L'Explication Prémisse
Cet article protège les salariés « mandatés » (c.-à-d. ceux qui exercent un mandat représentatif prévu par les articles cités) lorsqu'ils sont en contrat à durée déterminée (CDD). Il interdit à l'employeur de rompre le CDD avant le terme pour faute grave ou pour inaptitude constatée par le médecin du travail, ou de décider à l'arrivée du terme de ne pas renouveler un CDD comportant une clause de renouvellement, sans avoir au préalable obtenu l'autorisation de l'inspecteur du travail. Autrement dit, l'employeur doit demander et obtenir l'accord de l'inspection du travail avant de prononcer ces ruptures particulières pour un salarié protégé.
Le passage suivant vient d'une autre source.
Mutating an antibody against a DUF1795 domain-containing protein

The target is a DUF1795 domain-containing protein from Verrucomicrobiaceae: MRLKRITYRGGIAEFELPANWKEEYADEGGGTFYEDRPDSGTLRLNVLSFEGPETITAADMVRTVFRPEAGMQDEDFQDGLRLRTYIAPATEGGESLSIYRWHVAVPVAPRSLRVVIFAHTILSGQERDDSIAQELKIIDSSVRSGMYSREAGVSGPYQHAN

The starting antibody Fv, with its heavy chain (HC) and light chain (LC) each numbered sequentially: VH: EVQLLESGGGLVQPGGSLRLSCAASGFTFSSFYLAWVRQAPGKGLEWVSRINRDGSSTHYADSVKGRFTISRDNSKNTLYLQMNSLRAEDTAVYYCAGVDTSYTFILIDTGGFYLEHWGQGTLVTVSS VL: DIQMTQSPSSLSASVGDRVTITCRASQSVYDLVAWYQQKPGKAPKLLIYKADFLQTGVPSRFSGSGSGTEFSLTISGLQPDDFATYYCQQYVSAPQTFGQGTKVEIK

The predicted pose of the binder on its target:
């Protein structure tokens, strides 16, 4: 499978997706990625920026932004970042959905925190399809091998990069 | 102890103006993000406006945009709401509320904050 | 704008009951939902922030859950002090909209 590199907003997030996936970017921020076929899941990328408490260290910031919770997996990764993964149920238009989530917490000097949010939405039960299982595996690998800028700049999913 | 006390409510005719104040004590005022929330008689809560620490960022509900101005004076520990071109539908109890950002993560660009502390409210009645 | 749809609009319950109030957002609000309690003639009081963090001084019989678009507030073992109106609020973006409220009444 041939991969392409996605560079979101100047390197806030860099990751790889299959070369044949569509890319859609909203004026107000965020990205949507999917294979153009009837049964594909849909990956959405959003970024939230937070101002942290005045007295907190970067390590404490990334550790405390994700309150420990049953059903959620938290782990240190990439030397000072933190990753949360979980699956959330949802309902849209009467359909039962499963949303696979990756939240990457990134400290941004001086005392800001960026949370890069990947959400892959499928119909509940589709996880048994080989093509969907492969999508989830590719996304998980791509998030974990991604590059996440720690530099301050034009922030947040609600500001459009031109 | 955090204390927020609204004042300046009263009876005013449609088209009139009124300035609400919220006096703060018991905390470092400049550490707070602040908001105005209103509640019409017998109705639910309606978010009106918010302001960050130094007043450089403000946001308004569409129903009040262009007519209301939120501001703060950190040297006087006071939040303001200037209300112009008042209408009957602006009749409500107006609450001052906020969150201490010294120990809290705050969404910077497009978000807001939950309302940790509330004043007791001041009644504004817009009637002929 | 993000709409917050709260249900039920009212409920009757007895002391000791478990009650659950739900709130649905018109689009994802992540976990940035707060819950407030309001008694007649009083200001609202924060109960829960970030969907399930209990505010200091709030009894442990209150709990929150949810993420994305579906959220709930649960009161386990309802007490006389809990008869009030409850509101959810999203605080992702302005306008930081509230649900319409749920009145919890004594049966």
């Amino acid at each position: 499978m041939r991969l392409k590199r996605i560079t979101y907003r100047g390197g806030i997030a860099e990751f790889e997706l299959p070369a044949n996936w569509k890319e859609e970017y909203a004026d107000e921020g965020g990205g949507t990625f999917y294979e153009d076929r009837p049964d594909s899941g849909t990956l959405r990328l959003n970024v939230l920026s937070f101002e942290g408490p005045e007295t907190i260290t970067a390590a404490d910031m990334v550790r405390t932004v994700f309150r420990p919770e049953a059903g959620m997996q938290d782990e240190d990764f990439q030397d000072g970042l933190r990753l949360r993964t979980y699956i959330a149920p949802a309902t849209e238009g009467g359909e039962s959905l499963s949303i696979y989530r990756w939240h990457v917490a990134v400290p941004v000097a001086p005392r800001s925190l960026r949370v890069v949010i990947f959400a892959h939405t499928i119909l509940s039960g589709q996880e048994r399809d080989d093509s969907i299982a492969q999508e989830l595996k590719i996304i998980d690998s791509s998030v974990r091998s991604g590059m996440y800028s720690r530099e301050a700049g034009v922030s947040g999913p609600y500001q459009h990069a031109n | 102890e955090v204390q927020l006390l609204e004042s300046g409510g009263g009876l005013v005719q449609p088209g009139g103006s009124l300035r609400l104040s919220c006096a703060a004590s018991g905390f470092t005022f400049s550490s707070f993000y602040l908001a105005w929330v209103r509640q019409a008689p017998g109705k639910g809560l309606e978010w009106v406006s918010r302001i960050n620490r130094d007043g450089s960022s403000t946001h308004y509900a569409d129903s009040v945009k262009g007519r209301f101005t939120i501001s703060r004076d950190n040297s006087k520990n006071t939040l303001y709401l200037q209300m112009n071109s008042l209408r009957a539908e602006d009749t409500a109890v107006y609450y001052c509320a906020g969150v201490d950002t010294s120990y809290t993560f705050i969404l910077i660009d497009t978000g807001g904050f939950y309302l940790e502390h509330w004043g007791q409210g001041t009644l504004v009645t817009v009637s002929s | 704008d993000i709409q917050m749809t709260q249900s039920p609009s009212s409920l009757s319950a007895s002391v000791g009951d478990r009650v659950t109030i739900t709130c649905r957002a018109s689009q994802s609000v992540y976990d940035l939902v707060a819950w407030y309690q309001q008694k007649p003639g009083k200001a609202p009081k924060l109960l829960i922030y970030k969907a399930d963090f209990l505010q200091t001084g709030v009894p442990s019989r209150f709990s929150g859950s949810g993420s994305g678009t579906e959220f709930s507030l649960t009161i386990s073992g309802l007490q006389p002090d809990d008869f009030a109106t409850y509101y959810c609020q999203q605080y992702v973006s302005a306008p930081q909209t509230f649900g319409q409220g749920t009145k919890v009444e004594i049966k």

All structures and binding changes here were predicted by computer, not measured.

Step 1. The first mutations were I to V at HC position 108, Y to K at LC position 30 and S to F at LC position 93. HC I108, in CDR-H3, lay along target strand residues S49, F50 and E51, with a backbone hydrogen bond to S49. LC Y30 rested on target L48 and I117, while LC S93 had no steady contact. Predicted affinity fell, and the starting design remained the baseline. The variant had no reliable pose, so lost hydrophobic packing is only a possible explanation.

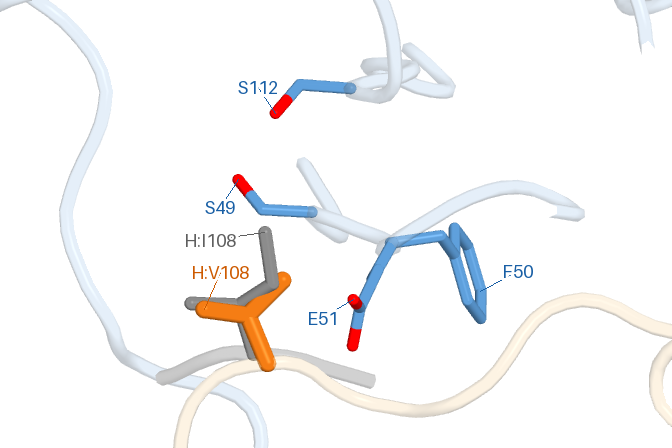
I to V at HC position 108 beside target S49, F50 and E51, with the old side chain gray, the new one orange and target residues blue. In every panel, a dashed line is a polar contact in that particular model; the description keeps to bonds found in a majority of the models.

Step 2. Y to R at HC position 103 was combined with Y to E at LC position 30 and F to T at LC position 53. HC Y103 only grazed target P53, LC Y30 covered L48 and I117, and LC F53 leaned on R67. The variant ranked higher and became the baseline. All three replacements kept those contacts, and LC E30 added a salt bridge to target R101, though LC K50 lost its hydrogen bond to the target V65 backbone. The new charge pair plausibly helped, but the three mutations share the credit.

Une entreprise embauche en CDD de 12 mois une salariée qui est également titulaire d'un mandat de représentante syndicale. Au 8e mois, l'employeur constate un comportement qu'il qualifie de faute grave et envisage de rompre le CDD avant le terme. Avant de licencier, il doit saisir l'inspecteur du travail en exposant les faits et les preuves et demander l'autorisation de rompre le contrat. De même, si le contrat contient une clause de renouvellement et que l'employeur, à l'échéance, décide de ne pas exercer cette clause à l'encontre de la salariée mandatée, il doit demander l'autorisation de l'inspecteur. Sans cette autorisation, la rupture est contestable et le salarié peut saisir les juridictions pour obtenir réparation voire sa réintégration.
- Champ d'application : concerne les salariés « mandatés » visés aux articles L.2232-23-1 et L.2232-26, et uniquement les contrats à durée déterminée (CDD).
- Cas visés : rupture du CDD avant terme pour faute grave ou pour inaptitude constatée par le médecin du travail ; ou non-renouvellement à l'échéance lorsque le contrat comporte une clause de renouvellement.
- Autorisation préalable obligatoire : l'employeur ne peut engager la rupture dans ces hypothèses qu'après avoir obtenu l'autorisation de l'inspecteur du travail.
- But : protèger l'exercice du mandat représentatif en soumettant certaines ruptures à un contrôle préalable de l'administration du travail.
- Conséquences d'une absence d'autorisation : la rupture prononcée sans l'autorisation requise est contestable devant le juge ; le salarié peut demander réparation (dommages-intérêts) et, selon les circonstances, la réintégration ou l'annulation de la rupture.
- Procédure : l'employeur doit saisir l'inspecteur du travail en justifiant les motifs (éléments factuels, certificats médicaux pour inaptitude, etc.) et attendre la décision avant de procéder.
- Limitation : la protection visée ici est spécifique au CDD du salarié mandaté et ne vaut pas de façon automatique pour tous types de contrats ou de salariés non mandatés.